TV Review: Breaking the Mould – The Story of Penicillin

“Dirt is the enemy”

Breaking the Mould was a 2009 TV movie for BBC4, starring Denis Lawson and Dominic West, about the development of penicillin for use as a medicine. It occupies that strange ground of fictionalised reality, in that it is based on real people and events but contains invented scenes “for the purposes of the narrative”. Added to that is a rather tight timeframe of 80 minutes in which the story is told, which results in a rather lightweight affair, which is nonetheless intermittently entertaining.

Starting in 1938, after beginning with one of those annoying flash-forwards to the end of the story, the film focuses on a group of scientists at the Dunn School of Pathology in Oxford, led by Australian Howard Florey. Aided by the German Ernst Chain and the English Norman Heatley, he was preoccupied creation of a stable form of penicillin that could be developed for medical use, following Fleming’s initial discovery of its antibacterial properties. Against the antipathy of the scientific community and the hardship imposed by the declaration of WWII, their determination to succeed eventually led to one of the most significant discoveries of the century, although it doesn’t always necessarily feel like it here.

There’s the distinct feeling that in order to make this palatable for a television audience, there had to be something akin to dumbing down of the material, even though it was on BBC4. Kate Brooke’s script is light on science but heavy on proclamations, and Peter Hoar’s direction relies heavily on montages featuring Benjamin Wallfisch’s atmospheric and moody music, lending it a rather slight feel overall.
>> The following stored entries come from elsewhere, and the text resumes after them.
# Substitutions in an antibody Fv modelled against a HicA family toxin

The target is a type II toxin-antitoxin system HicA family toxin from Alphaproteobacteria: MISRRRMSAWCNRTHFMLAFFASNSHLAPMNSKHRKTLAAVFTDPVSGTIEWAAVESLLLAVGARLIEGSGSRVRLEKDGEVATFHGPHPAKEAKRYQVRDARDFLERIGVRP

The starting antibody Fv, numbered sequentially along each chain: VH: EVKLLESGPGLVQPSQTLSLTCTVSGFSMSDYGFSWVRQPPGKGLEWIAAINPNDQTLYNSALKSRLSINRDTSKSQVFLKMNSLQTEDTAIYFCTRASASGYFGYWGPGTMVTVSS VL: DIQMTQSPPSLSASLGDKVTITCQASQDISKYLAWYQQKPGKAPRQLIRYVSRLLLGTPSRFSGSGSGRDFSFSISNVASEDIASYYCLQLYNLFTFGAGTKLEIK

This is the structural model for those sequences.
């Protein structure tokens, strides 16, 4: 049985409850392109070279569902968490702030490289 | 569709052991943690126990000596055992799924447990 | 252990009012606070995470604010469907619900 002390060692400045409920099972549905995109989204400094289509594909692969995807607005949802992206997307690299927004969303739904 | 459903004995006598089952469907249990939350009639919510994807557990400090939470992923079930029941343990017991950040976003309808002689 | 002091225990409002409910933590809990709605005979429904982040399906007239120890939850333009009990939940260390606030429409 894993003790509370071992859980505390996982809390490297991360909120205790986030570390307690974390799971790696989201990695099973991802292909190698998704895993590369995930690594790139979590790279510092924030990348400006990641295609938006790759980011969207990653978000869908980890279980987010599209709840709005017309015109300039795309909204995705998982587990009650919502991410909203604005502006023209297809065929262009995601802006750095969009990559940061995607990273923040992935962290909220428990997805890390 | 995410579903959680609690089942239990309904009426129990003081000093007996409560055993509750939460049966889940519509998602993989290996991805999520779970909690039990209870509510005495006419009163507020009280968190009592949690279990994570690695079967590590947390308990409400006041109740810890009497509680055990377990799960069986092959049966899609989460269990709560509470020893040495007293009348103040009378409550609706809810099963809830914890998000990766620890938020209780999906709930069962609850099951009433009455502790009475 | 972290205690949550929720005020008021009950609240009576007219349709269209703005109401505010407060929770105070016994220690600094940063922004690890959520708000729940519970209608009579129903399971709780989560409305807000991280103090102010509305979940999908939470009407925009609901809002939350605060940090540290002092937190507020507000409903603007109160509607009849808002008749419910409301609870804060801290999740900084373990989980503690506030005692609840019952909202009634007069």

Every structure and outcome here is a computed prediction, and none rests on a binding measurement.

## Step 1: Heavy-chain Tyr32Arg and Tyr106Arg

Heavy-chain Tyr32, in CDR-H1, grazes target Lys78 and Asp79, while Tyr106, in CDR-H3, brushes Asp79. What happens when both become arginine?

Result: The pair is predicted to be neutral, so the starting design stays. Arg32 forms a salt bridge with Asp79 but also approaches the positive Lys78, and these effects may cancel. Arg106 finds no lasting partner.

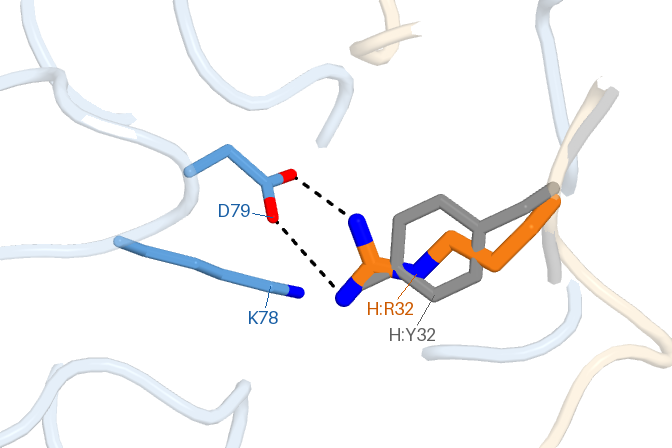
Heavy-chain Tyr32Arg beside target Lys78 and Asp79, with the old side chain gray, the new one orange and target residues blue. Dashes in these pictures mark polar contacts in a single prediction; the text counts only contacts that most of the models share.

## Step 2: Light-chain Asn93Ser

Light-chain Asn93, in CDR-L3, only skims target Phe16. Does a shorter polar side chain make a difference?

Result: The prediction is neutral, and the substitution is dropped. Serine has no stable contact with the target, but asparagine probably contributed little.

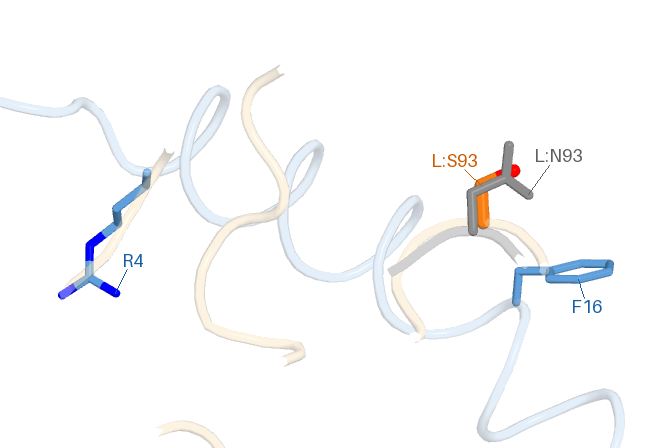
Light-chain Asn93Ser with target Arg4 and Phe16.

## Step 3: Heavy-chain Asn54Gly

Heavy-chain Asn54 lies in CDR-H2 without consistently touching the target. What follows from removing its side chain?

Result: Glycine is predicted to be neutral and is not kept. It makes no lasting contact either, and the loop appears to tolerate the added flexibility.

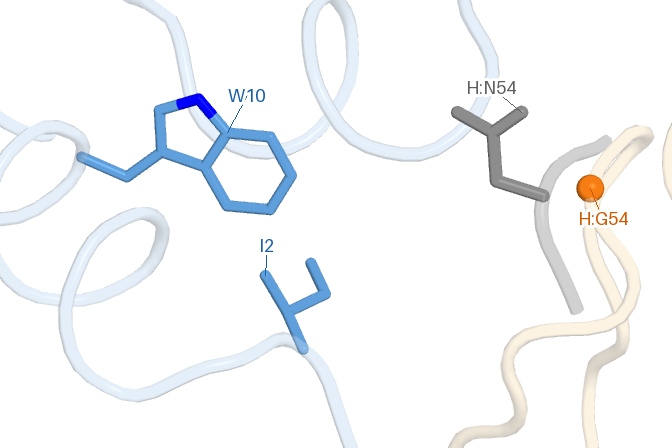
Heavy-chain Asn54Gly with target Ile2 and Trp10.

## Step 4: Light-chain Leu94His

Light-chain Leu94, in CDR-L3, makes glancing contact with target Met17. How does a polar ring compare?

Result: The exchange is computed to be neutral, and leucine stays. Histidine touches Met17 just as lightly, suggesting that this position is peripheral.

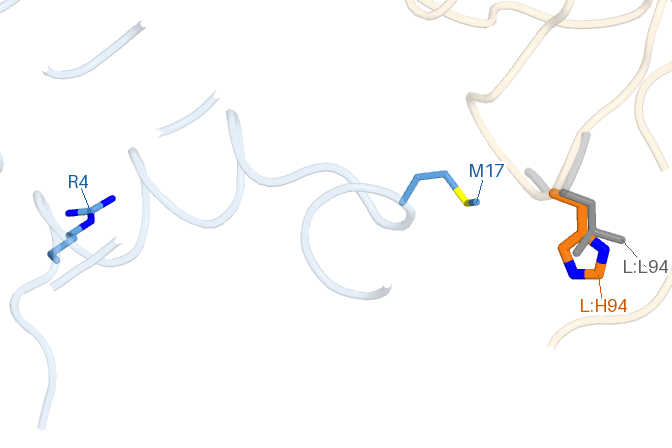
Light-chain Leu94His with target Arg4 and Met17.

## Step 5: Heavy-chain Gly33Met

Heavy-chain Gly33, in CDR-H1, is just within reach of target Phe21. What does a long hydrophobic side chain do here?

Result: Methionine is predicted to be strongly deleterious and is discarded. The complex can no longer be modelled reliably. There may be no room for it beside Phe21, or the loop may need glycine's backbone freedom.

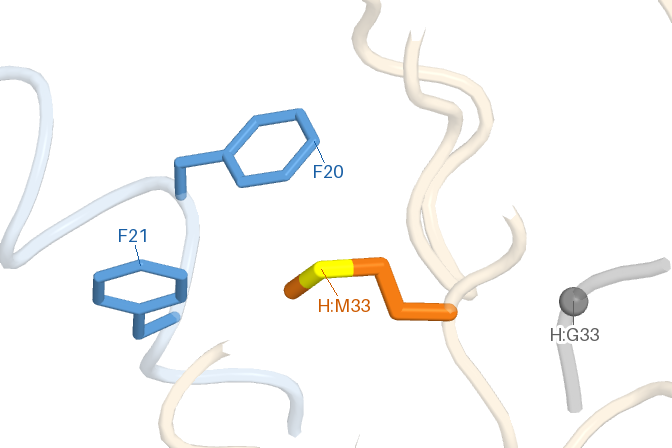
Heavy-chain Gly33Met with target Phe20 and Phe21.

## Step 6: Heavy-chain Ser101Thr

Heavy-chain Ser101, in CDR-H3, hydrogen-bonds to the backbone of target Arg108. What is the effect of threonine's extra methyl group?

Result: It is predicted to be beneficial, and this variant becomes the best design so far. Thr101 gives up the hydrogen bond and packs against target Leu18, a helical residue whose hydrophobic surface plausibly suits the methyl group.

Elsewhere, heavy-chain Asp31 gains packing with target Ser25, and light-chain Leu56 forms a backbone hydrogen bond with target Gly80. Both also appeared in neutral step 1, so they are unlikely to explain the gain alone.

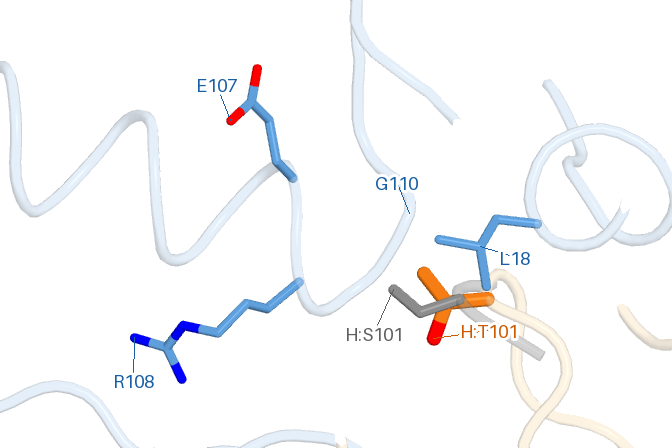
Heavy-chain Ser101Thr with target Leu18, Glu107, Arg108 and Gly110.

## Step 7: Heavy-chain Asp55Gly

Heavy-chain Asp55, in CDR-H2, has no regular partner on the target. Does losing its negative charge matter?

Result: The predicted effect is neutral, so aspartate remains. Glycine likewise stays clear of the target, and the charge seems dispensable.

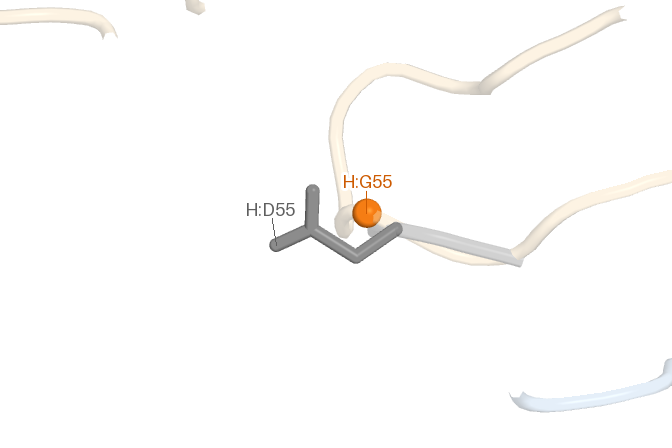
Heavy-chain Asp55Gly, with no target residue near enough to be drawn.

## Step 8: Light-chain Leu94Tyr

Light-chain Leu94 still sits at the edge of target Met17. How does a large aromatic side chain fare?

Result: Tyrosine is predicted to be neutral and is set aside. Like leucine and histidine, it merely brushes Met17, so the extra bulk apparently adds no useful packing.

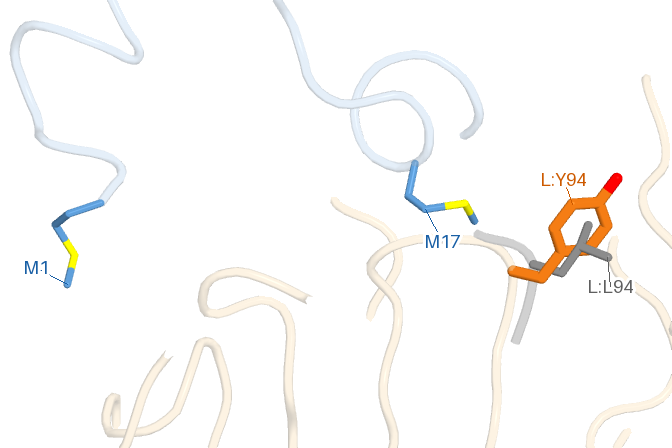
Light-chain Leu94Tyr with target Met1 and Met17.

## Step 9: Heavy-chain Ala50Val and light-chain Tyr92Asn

There’s a tendency for the storytelling to feel rather rushed too, somewhat ironically given the amount of time devoted to these wordless scenes. Sometimes it works well – the effects of a scratch from a rose-bush horrifyingly depicted with a devastating speed; sometimes it is too hurried – the over-simplification of the initial clinical trials on human subjects not giving enough of the sense of time and work necessary here. 

But at the same time, it is important to remember that is isn’t a scientific documentary but a piece of entertainment, and taken on this level, there is much to enjoy. Dominic West’s cool composure as the determined Florey is highly watchable, and he is brilliantly partnered by Oliver Dimsdale as the excitable Chain and Joe Armstrong as the highly efficient Heatley, who together work incredibly hard and inventively to get penicillin to a point where it can be produced for medical use and thus begin its trials on living subjects.

Denis Lawson makes a late officious entry as the advantageous Dr Fleming who, knowingly or otherwise, becomes the figurehead of the eventual discovery once it’s made public, thereby negating the contributions of the above trio. John Sessions and Sam Heughan make good impact with their small roles too. Perhaps a little too obviously to counteract the male-dominated environment, Kate Fleetwood, as research assistant Margaret Jennings, is shoehorned into several scenes but sadly gets little to do but correct grammar and make pleased faces.

At just 80 minutes, Breaking the Mould certainly never outstays its welcome but neither does it really justify its existence as a piece of powerful television making. Even stopping the story where it does feels like a bit of a mis-step – the frustrations of the scientists who feel gazumped by Fleming aren’t explored in any dramatic sense (as this is the end) nor ultimately particularly justified as Fleming, Florey and Chain were jointly awarded the Nobel Prize in 1945 as the closing credits inform us. So a curiosity, but not one worth really going out of your way for, in my opinion.